Ottways students wear period costumes for their performance.

By Sarah Baker
On November 12-13, The Knoxville Civil War Roundtable presented its annual Living History Weekend at Fort Dickerson Park.  The free event included many activities such as infantry firing and drilling, a Civil War medical exhibit, ladies fashions, and an incredible stringed instrument performance by Conny Ottway and her students.
Approximately 20, from the age of 6 to adult, performed fiddles, guitars, and mandolins.  The setting couldn’t have been more perfect.  Between the autumn leaves, the angles of the hills, and the period costumes, Ottway’s audience felt like they’d stumbled onto the set of “Cold Mountain.”  Her students were focused and reverent as they played familiar tunes such as “Dixie,”  “Old Joe Clark,” and “Skip to My Lou.”  Fort Dickerson is located off of Chapman Highway and visitors can see Neyland Stadium through the trees.  On Saturday, folks could hear the fireworks whenever the Vols made a touchdown.  Each time this occurred Ottway and her students stopped whatever they were playing and commenced to playing “Rocky Top.”

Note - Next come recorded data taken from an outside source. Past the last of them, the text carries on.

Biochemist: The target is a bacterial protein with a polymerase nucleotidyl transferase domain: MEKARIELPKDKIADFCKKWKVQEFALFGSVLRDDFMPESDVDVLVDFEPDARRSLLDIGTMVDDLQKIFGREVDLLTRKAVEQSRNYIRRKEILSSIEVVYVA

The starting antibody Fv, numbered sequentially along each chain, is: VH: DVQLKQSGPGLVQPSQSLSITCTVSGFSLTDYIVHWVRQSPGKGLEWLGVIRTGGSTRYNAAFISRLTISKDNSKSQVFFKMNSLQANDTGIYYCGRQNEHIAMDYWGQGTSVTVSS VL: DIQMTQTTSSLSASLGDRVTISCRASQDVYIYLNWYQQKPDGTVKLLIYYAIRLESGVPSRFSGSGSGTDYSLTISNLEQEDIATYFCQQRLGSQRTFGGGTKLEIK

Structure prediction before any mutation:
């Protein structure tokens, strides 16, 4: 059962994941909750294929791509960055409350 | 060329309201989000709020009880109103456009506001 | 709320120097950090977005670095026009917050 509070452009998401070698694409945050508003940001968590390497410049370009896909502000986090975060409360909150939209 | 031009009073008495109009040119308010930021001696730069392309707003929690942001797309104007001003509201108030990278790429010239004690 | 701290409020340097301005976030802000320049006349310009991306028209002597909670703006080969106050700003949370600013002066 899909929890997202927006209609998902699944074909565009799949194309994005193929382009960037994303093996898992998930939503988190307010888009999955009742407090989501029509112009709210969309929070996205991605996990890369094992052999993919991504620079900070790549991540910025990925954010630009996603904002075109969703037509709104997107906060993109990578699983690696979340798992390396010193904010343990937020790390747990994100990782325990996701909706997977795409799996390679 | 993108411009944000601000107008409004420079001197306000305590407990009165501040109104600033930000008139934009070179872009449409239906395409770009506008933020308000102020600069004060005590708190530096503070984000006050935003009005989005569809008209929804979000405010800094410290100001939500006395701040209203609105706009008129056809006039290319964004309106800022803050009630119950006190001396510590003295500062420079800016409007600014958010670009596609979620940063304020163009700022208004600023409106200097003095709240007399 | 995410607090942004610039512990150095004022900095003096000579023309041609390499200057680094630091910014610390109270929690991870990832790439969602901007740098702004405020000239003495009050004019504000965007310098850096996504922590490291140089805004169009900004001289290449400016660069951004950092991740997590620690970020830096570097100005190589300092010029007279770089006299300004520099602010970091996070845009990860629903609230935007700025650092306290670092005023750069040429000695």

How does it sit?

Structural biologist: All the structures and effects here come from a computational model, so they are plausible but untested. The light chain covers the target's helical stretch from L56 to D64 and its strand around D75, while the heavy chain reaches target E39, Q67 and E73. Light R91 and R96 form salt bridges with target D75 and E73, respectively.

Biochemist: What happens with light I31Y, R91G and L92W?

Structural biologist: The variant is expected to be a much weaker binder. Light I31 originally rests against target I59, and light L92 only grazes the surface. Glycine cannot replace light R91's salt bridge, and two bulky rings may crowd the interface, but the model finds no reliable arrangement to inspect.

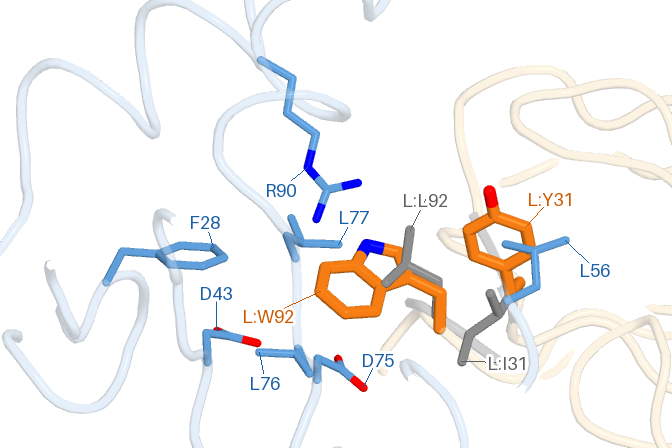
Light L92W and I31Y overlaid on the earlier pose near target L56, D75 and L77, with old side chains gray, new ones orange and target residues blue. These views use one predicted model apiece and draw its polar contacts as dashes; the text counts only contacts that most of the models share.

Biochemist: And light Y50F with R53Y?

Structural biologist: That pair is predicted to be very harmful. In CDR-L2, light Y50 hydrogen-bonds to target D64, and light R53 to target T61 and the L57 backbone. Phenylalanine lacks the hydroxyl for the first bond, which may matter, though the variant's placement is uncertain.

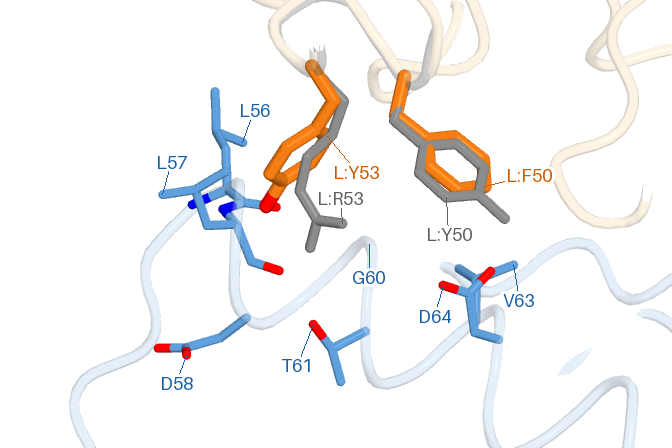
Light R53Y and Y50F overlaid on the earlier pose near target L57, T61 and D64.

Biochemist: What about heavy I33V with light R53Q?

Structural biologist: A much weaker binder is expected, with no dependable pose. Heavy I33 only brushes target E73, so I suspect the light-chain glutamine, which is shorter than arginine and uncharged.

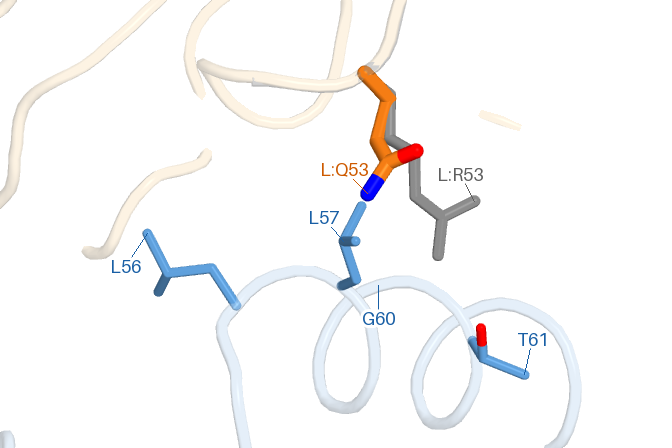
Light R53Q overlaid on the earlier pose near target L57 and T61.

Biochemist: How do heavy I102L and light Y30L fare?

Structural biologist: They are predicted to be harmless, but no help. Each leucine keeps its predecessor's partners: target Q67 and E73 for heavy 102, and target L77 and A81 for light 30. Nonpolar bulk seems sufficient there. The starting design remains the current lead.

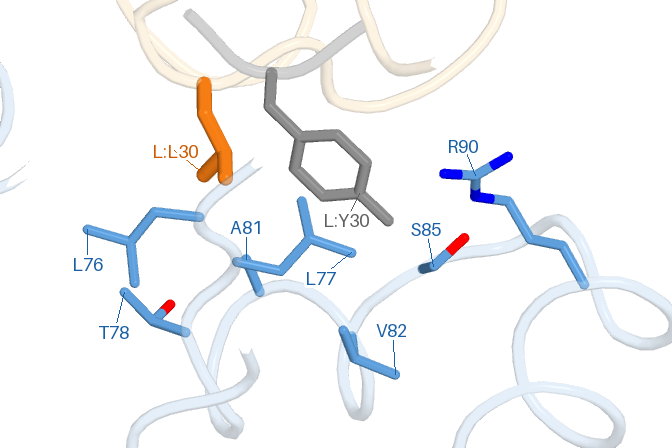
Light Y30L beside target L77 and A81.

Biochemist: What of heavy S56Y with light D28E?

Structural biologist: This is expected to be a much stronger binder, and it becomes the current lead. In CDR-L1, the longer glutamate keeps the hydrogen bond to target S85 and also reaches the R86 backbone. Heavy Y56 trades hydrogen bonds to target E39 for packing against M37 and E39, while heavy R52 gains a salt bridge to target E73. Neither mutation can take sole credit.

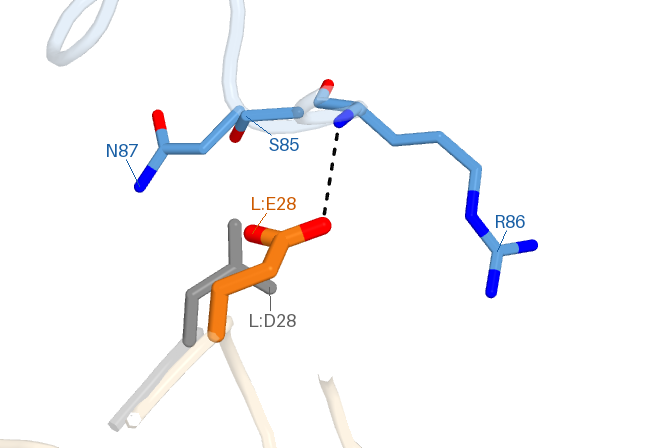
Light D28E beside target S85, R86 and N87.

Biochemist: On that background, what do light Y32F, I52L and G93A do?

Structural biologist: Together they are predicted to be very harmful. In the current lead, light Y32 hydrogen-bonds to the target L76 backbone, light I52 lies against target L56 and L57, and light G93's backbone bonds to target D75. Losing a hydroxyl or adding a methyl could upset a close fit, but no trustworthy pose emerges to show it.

Conny Ottway is a private music instructor in Farragut who has over 30 years teaching experience.   She also has extensive experience organizing musical ensembles and events, judging music and talent competitions, and working with young people in other capacities.  She has co-written and recorded a Bluegrass Fiddle Book with flatpik musician Steve Kaufman.  “She’s such a good teacher, so kind and patient with the children she teaches,” said Elaine Hood, whose grandson Archer, 7, takes lessons from Ottway.
Susannah Sayre’s daughter, Natalie, who’s 8, just started playing in August.  “I think it’s great for music students to use their skills in a group setting and play and to start an interest in history, to fuel an interest in the Civil War through music and costumes.”